In vivo 19F MRI studies require acquisition of anatomical 1H MR images within a reasonable time frame. A dual-tunable RF probe would be most ideal, in order to avoid inaccurate co-registration of both signals52. Despite the clear improvement in SNR of the 19 F-CRP, the quadrature design prohibits the presence of a dual resonant MR signal that would be needed for anatomical 1H MRI. Furthermore conventional 1H RF resonators cannot be used in combination with the 19 F-CRP due to coupling between both RF coils. To avoid this, the 19 F-CRP would need to be removed while the in vivo 1H images are acquired. This would cause changes in the alignment of the mouse within the scanner during in vivo measurements that are serious enough to constitute a major hindrance. Even with the use of reference markers, any slight shift in the position of the markers with respect to the mouse during the procedure will result in an incorrect registration between 19F and 1H images. The current procedure of registering the 19F images of the CRP with those of the RT RF coil is complicated and time consuming, requires sufficient SNR and is an impediment for in vivo experiments. A proposed solution to this limitation could be to construct an anterior 1H RT RF coil, specifically designed to be added to the mouse bed while the 19 F-CRP remains installed, in order to provide anatomical guidance. A dual-tunable 1H/19F RT RF coil would also take into account the above approach (implementation of a 19F RF-coil below the mouse head).

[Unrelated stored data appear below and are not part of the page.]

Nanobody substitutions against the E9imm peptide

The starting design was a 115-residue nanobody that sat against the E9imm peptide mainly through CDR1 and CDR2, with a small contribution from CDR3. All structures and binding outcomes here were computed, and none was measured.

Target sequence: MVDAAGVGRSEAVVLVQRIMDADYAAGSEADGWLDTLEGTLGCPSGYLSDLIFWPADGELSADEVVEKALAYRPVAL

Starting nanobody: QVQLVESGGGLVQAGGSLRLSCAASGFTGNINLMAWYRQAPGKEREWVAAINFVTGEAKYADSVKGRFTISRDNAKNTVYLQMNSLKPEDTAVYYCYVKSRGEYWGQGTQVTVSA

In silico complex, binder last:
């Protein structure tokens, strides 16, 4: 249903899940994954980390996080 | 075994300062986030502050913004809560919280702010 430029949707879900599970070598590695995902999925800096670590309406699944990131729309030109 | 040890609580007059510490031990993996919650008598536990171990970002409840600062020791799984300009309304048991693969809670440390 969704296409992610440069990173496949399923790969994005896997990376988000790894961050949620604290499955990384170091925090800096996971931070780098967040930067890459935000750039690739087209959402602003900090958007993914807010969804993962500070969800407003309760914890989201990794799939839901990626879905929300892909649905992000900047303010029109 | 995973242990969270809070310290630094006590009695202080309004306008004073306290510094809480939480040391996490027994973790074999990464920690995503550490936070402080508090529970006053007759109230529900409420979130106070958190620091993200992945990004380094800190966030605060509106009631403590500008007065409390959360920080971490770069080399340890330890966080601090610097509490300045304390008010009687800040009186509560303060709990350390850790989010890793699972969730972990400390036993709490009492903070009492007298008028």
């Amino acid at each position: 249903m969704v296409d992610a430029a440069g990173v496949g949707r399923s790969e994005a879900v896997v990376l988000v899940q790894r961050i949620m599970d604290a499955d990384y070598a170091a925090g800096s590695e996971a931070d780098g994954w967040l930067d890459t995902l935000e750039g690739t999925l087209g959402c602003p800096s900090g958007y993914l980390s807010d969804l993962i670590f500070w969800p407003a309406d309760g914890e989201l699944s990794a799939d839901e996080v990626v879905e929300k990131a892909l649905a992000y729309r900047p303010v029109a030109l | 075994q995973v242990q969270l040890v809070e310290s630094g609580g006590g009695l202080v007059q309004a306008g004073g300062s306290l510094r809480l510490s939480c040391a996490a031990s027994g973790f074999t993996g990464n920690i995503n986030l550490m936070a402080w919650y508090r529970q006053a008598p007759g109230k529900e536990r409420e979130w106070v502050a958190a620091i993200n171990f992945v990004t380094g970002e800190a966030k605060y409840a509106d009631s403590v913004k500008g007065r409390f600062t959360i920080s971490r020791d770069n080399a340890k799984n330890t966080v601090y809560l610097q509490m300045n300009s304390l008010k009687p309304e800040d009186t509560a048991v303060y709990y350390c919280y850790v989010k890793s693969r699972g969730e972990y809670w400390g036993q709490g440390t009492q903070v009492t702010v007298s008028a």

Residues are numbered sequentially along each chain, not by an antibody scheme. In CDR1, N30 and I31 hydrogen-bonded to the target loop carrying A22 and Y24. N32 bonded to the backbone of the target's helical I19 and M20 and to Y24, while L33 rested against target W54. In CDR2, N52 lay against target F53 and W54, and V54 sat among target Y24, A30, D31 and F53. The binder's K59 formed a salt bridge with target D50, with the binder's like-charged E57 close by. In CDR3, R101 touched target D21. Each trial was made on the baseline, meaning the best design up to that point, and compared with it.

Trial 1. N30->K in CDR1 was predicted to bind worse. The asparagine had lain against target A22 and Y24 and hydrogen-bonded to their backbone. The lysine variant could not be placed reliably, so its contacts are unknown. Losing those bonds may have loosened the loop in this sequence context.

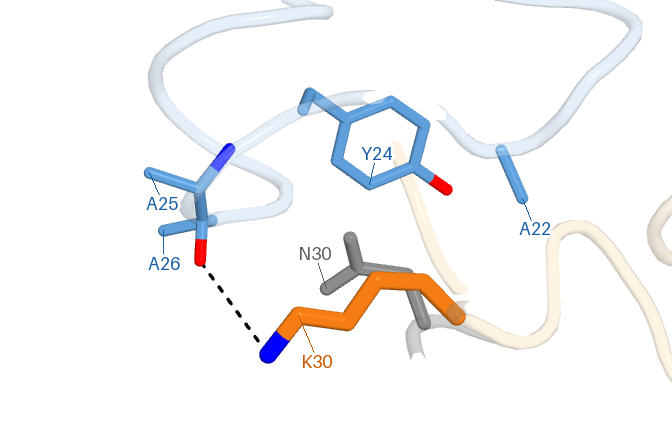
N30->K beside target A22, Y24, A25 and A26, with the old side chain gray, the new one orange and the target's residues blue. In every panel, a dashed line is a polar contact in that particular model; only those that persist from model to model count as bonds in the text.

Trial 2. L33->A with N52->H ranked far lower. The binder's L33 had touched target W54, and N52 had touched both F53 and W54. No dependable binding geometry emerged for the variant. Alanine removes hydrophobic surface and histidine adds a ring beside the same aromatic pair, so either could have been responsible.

This study presents the first demonstration of the performance of a quadrature 19 F-CRP tailored for small rodents, showing superior SNR and 19F MR image quality. The logical extension of this work will be to translate these results into in vivo studies, such as those studying pathological changes during neuroinflammatory disease. While the results of the current study are highly encouraging, a challenging road still lies ahead for the application of the 19 F-CRP in in vivo studies. Previous studies using 19F MR have been seriously hampered by the low SNR, and compensating for this limitation by using low spatial resolution has generally yielded images with rather poor definition, and therefore limited scientific utility. The current study aims to improve this situation, bringing 19F MR imaging a step closer to the objective of ‘microscopic MRI’. Our results showed a remarkable SNR and detail of neuroinflammation, compared to conventional 19F MRI, heralding a bright potential for the application of 19 F-CRP for non-invasive MRI in vivo.